In 2004, Jones was asked by British publishing company Orion Books if she was interested in writing a book of the parodies. She was, and the book, Movies in Fifteen Minutes: Hollywood Blockbusters For People Who Can't Be Bothered was released in October 2005. It contains "the ten biggest movies ever," parodies not published online. The book is not currently available in the United States, though it has been published in Europe, where it met with praise.

==Characteristics==
The parodies, written in the style of a screenplay, have a wide appeal, at once,affectionate, with plenty of references to pop culture, Internet fan culture, movie trivia, and just about anything else. Font sizes and punctuation are used inventively (perhaps most memorably in The Matrix in Fifteen Minutes).
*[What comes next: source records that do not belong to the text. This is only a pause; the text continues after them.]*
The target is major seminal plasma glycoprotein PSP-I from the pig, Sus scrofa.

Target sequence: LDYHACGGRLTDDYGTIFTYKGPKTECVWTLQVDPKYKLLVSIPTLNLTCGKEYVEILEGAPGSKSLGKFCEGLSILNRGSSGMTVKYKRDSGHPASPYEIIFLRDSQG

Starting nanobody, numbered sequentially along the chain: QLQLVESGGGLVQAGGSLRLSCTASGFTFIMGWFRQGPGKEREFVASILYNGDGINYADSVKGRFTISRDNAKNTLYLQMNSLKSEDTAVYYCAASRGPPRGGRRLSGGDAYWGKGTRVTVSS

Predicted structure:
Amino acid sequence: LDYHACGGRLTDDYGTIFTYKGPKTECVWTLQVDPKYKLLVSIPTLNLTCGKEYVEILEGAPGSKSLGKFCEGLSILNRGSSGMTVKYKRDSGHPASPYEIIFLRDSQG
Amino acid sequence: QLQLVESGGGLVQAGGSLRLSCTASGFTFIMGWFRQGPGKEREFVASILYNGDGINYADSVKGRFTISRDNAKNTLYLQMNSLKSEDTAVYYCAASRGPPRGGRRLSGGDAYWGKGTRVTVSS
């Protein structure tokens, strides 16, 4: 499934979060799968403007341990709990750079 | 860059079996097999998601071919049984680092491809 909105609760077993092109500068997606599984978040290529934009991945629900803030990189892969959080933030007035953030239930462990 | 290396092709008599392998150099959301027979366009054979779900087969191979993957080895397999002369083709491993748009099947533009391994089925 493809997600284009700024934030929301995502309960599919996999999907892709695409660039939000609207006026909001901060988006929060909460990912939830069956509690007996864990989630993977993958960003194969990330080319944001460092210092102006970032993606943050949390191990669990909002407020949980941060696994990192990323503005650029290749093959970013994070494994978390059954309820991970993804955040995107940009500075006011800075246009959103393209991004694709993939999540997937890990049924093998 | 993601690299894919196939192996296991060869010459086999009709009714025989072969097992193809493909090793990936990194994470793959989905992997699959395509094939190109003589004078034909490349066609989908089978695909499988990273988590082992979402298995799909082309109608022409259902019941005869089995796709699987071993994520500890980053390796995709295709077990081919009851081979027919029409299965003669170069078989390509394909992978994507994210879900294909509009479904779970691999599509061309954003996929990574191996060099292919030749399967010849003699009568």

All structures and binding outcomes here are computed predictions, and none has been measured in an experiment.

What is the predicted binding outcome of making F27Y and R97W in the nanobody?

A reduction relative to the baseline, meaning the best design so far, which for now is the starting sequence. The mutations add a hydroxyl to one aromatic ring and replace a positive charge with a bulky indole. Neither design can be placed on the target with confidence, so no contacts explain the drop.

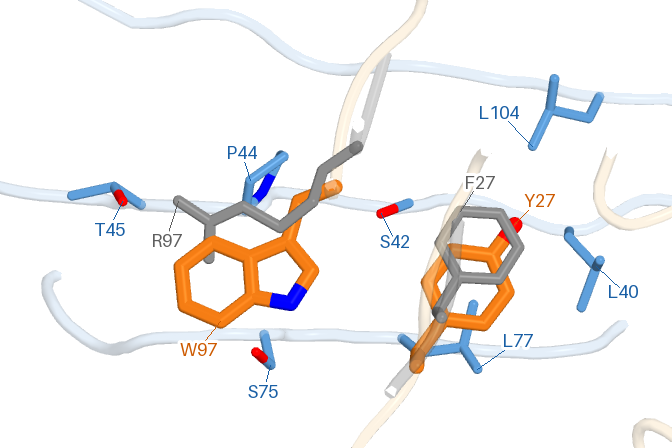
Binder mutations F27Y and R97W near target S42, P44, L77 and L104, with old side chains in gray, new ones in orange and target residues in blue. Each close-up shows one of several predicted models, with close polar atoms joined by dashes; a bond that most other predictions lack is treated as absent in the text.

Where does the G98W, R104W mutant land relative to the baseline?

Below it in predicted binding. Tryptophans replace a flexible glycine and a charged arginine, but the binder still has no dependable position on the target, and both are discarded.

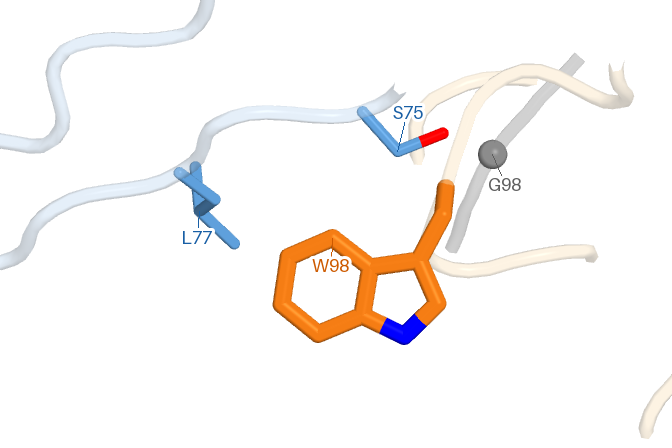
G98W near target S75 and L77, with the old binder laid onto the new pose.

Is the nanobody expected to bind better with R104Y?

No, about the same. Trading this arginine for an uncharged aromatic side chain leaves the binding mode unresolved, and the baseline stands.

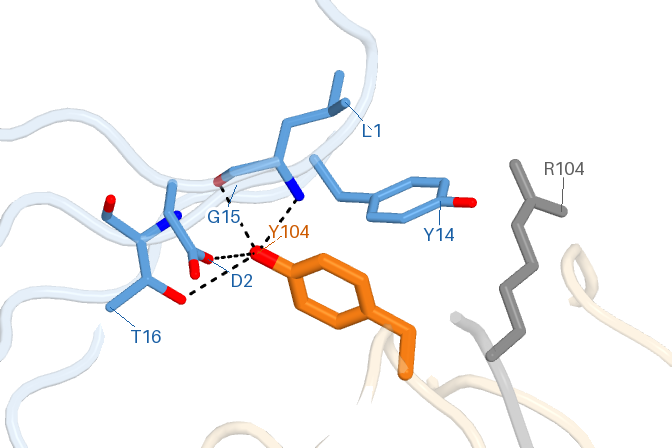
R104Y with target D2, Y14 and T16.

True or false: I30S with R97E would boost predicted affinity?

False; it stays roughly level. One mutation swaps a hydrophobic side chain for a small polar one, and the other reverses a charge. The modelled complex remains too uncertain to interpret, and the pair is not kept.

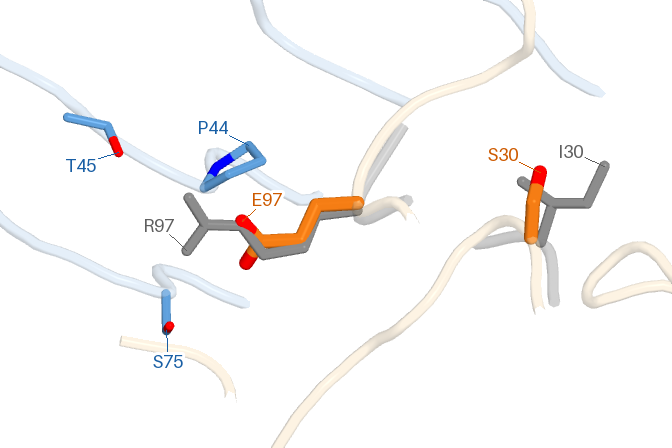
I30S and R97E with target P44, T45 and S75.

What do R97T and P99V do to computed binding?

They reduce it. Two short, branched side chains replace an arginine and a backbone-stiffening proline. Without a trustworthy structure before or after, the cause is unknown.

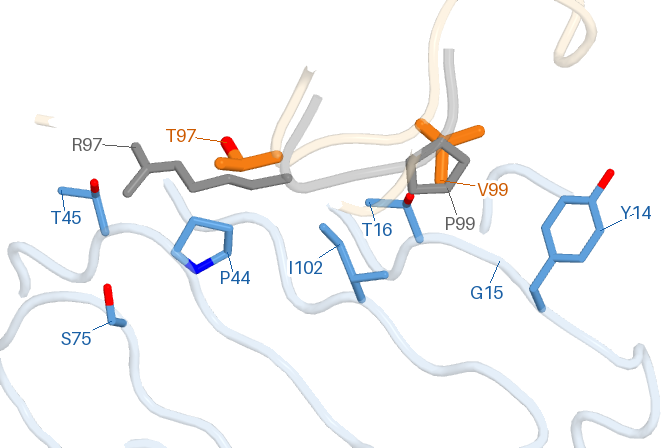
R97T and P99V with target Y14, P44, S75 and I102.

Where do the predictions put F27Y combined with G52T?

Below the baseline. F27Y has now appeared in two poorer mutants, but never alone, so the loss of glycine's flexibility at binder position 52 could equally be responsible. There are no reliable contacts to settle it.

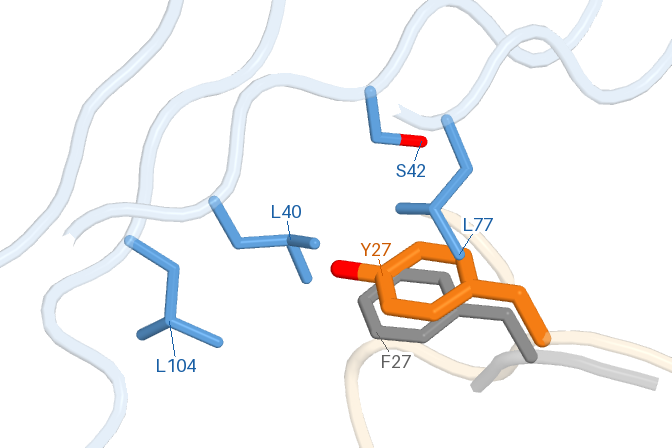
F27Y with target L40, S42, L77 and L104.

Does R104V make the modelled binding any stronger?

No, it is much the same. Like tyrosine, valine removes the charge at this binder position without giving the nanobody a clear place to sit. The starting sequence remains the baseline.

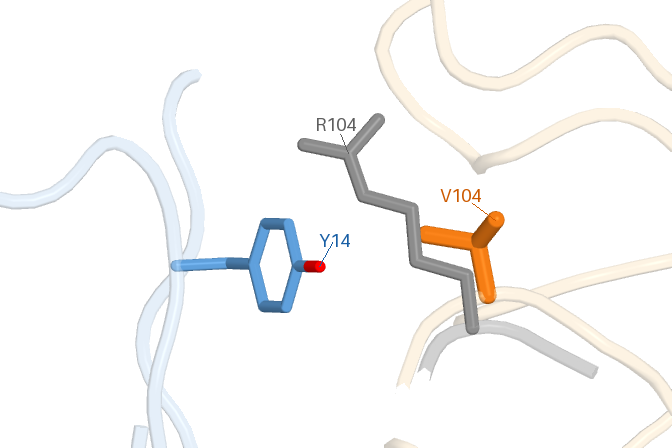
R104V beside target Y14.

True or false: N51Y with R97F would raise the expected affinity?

Jokes are made at the expense of plot holes, inconsistent character arcs, and bad dialogue amongst other things. The world of Internet fanfiction is also made fun of, with Jones making straight-faced, ridiculous claims about the characters even wilder than those made by the fanfic authors themselves.

==Popularity==
The parodies are popular on the Livejournal site especially, despite being famous Internet-wide. This has caused various other people to write their own parodies, sometimes under the "Movies in Fifteen Minutes" name. Jones is the owner of the trademark ("Movies in Fifteen Minutes") under the common laws of the United States, and has said she is not comfortable with people using the name for their own parodies.